[Stored records]
- Opening Delimiter -

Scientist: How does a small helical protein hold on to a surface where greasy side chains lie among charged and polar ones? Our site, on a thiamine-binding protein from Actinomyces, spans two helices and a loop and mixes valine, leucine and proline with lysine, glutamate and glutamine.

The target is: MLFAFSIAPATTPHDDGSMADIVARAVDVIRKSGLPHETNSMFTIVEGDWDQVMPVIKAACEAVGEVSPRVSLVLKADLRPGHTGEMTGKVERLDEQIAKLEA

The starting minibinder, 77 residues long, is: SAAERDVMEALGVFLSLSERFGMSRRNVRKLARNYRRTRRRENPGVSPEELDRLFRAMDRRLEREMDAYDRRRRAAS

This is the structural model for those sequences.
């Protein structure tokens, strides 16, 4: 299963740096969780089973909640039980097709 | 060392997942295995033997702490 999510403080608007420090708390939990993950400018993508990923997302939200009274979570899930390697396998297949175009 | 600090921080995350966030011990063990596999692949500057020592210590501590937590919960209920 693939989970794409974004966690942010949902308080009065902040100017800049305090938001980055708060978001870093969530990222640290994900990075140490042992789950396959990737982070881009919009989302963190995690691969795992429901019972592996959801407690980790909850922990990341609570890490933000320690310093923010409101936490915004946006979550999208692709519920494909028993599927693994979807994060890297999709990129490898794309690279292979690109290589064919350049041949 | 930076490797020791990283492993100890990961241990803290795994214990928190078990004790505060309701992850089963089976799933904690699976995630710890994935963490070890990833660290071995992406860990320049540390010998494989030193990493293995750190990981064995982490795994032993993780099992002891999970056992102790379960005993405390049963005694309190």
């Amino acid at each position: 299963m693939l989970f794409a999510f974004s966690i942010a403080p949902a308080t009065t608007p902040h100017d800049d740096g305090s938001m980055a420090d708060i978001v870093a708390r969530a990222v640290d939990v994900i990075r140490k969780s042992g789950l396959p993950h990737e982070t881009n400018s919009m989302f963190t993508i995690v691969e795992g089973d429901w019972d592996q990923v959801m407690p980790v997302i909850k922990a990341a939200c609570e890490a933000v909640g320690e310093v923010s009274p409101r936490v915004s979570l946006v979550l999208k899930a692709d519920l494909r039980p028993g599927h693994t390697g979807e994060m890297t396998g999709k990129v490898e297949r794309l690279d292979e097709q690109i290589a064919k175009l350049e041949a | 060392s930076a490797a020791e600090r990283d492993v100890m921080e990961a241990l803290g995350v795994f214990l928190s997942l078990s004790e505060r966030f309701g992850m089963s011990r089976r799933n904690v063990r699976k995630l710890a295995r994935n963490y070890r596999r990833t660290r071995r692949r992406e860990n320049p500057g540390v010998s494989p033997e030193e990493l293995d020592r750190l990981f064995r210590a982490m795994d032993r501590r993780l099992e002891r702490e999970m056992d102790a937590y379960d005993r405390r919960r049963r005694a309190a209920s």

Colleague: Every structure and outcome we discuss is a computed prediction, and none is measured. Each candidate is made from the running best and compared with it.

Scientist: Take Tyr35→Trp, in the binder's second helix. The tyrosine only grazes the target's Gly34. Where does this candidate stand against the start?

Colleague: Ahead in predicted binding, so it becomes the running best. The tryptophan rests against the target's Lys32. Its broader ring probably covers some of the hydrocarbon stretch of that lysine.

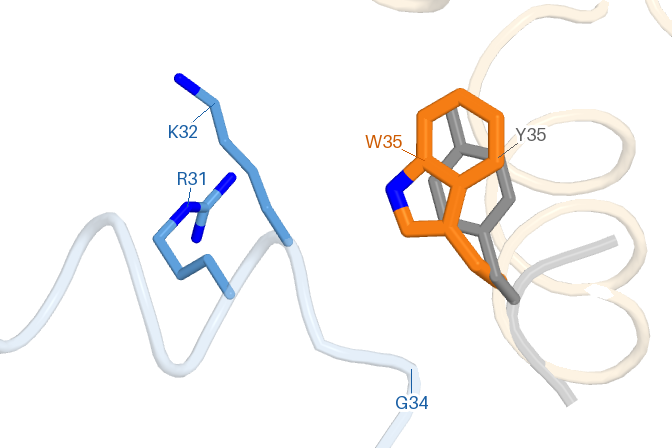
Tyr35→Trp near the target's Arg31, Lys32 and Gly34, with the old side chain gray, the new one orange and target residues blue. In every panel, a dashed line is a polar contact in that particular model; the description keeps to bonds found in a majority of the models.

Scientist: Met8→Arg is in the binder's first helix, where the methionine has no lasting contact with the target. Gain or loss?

- Closing Delimiter -

Proceeding from the line containing "The starting minibinder, 77" through the line containing "This is the", transcribe the lines above exactly, both end lines included.

The starting minibinder, 77 residues long, is: SAAERDVMEALGVFLSLSERFGMSRRNVRKLARNYRRTRRRENPGVSPEELDRLFRAMDRRLEREMDAYDRRRRAAS

This is the structural model for those sequences.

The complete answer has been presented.